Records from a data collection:
···
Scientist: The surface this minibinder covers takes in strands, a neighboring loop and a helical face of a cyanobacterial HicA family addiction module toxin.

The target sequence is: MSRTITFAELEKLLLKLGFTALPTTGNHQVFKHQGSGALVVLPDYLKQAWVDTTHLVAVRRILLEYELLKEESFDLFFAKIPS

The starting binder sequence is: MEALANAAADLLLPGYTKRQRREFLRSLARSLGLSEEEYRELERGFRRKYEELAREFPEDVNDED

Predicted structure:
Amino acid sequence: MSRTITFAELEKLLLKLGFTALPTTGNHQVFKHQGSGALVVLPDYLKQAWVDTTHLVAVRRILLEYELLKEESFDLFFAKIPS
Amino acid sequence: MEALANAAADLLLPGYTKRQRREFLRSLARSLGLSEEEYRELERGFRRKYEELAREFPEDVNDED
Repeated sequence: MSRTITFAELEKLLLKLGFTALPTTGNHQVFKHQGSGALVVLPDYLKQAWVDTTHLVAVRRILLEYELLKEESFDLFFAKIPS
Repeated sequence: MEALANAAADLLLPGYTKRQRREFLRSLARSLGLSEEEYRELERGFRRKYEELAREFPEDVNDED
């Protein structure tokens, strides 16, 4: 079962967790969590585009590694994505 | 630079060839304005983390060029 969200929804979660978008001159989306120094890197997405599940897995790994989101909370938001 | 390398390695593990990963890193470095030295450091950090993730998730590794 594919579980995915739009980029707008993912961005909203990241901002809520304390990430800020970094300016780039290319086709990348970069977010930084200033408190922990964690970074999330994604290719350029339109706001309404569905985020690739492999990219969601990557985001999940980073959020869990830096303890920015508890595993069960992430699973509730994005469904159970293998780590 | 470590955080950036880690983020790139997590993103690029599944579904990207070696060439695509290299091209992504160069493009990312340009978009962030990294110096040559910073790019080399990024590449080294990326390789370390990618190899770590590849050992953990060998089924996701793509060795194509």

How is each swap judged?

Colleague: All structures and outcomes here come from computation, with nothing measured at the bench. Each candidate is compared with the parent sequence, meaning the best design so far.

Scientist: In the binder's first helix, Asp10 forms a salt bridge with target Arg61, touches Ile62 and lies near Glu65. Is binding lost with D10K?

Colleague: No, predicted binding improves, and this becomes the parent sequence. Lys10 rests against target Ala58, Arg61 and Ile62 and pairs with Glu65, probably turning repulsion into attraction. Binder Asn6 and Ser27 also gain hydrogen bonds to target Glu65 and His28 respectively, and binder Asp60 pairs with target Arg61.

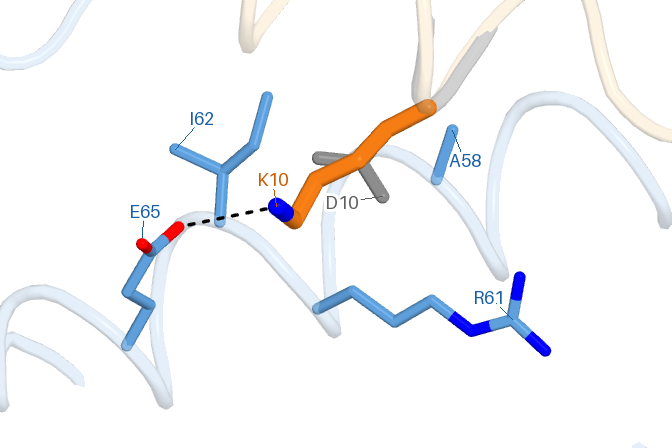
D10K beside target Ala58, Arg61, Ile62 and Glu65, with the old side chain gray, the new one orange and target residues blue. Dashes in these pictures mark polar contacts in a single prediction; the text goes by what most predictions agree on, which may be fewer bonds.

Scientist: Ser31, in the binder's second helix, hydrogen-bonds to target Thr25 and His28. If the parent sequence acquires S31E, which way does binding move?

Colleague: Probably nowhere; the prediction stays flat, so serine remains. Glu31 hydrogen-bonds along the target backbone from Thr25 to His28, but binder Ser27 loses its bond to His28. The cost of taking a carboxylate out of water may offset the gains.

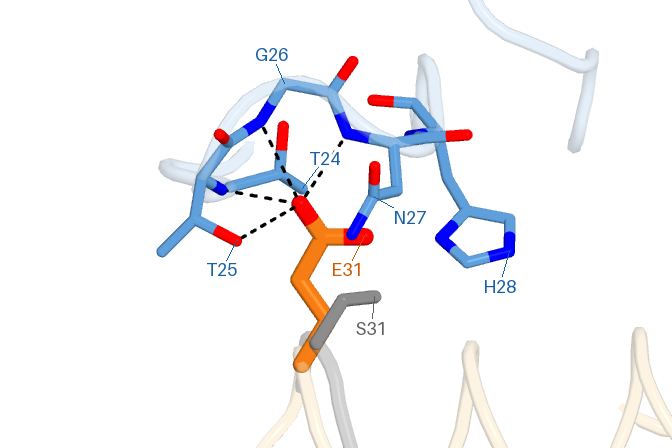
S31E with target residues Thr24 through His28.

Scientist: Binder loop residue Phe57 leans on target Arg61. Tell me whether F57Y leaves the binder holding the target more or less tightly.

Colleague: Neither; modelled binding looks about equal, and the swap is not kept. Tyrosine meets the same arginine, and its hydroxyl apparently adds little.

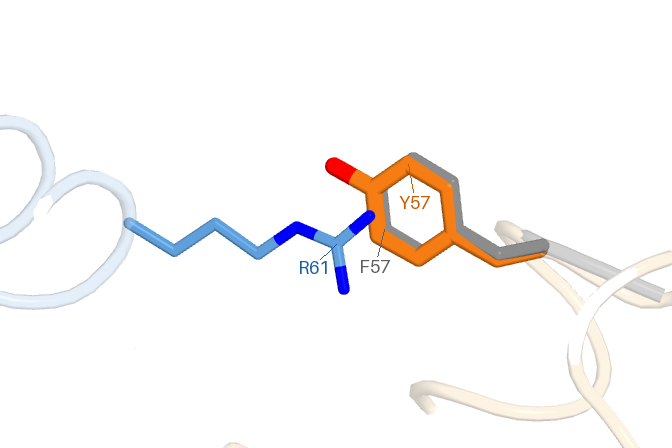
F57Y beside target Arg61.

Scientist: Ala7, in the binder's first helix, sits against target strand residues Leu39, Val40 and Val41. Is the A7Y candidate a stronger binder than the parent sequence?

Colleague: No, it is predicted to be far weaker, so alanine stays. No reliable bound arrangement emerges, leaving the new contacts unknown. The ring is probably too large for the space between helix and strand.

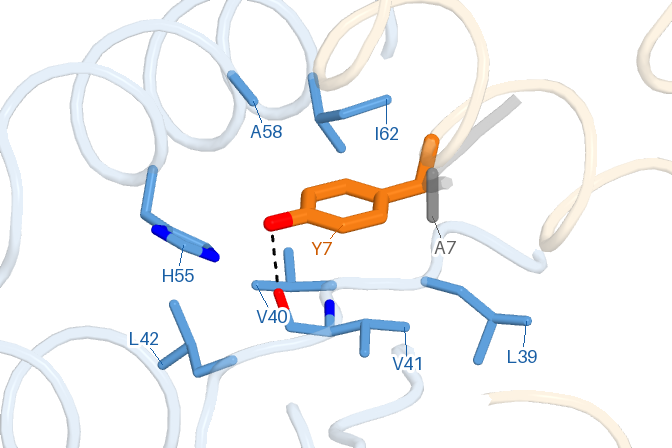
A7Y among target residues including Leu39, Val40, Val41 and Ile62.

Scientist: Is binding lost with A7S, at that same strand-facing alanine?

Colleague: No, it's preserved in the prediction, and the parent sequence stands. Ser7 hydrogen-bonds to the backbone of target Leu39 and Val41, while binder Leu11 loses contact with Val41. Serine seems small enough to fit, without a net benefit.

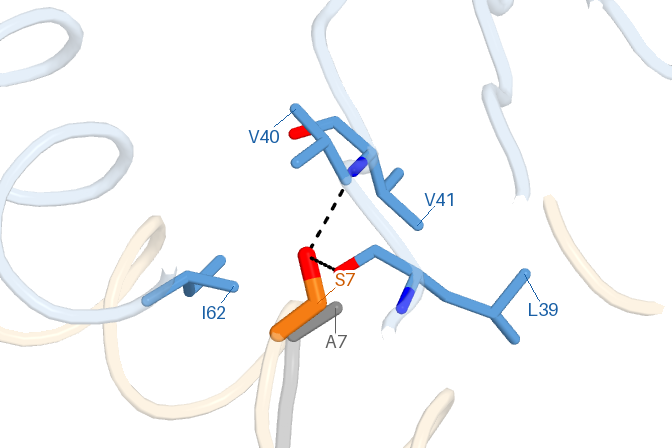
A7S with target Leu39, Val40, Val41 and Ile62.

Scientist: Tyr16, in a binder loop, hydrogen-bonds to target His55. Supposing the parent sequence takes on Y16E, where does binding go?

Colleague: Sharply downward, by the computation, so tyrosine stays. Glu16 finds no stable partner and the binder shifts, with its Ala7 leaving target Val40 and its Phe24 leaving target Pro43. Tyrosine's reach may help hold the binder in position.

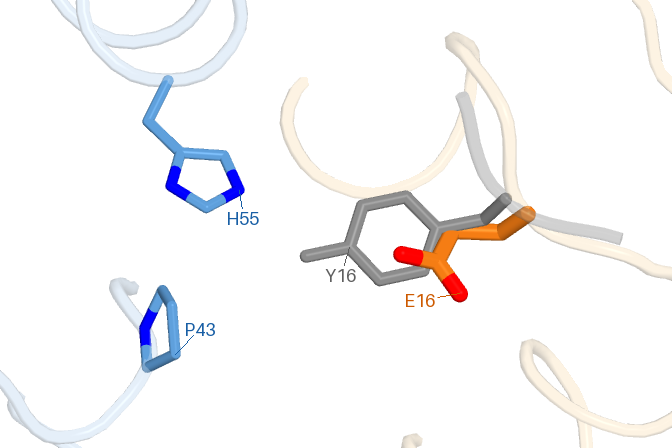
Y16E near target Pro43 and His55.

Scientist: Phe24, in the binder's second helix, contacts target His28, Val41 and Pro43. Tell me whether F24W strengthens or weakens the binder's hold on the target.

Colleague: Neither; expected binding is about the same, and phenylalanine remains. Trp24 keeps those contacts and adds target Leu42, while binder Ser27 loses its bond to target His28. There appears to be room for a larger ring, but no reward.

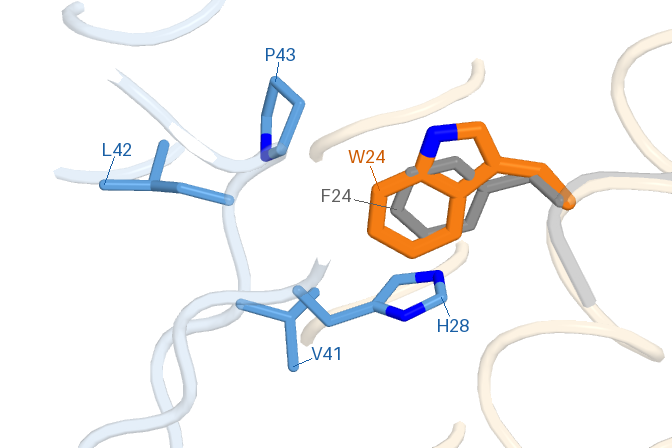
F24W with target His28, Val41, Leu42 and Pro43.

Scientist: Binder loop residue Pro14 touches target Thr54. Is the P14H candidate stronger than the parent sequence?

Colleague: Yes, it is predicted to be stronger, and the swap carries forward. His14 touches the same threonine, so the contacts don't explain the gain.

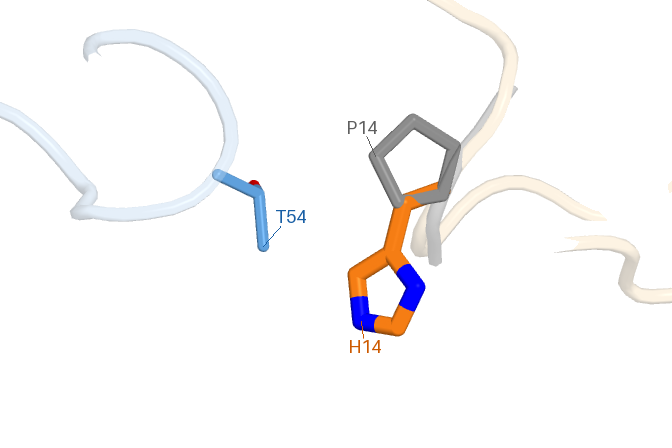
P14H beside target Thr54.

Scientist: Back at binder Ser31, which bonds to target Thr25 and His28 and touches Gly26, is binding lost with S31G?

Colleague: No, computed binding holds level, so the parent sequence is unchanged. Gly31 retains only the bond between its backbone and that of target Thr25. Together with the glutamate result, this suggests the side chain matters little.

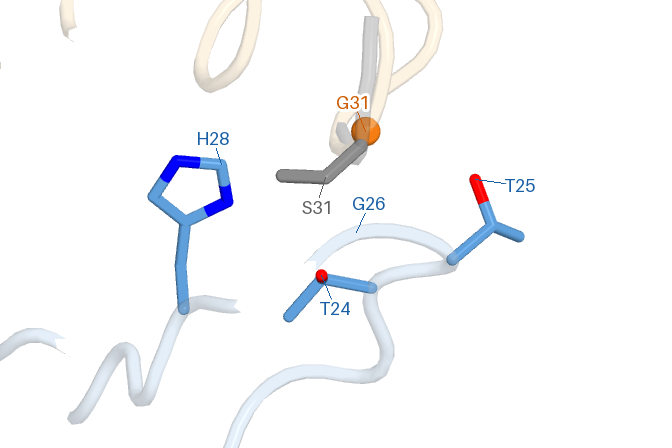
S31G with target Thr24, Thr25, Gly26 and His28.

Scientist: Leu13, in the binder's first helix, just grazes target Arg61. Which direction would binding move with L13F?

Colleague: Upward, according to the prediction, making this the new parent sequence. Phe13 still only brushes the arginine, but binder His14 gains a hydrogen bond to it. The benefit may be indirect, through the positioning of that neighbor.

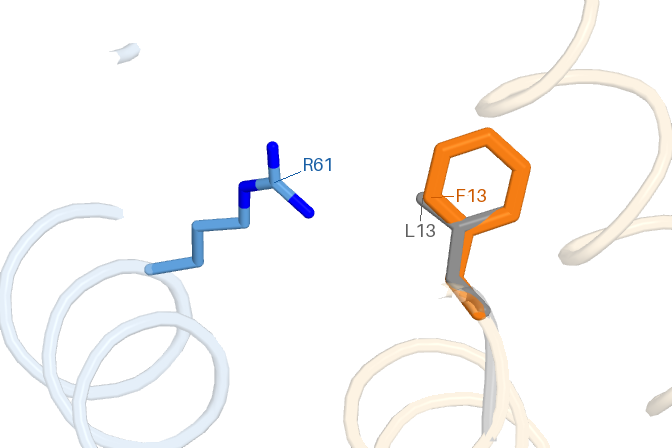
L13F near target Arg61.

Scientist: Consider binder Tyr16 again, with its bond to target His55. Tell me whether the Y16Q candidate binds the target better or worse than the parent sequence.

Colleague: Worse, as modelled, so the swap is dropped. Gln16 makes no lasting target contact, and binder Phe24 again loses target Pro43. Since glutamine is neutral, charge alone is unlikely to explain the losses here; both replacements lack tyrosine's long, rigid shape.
···
* _TASK TO CARRY OUT_: Above are some records. Output exactly the lines from the one that contains "Colleague: Neither; modelled" to the one that contains "Scientist: Ala7, in", keeping both, and omit the pictures.

* _TASK RESPONSE_:
Colleague: Neither; modelled binding looks about equal, and the swap is not kept. Tyrosine meets the same arginine, and its hydroxyl apparently adds little.

F57Y beside target Arg61.

Scientist: Ala7, in the binder's first helix, sits against target strand residues Leu39, Val40 and Val41. Is the A7Y candidate a stronger binder than the parent sequence?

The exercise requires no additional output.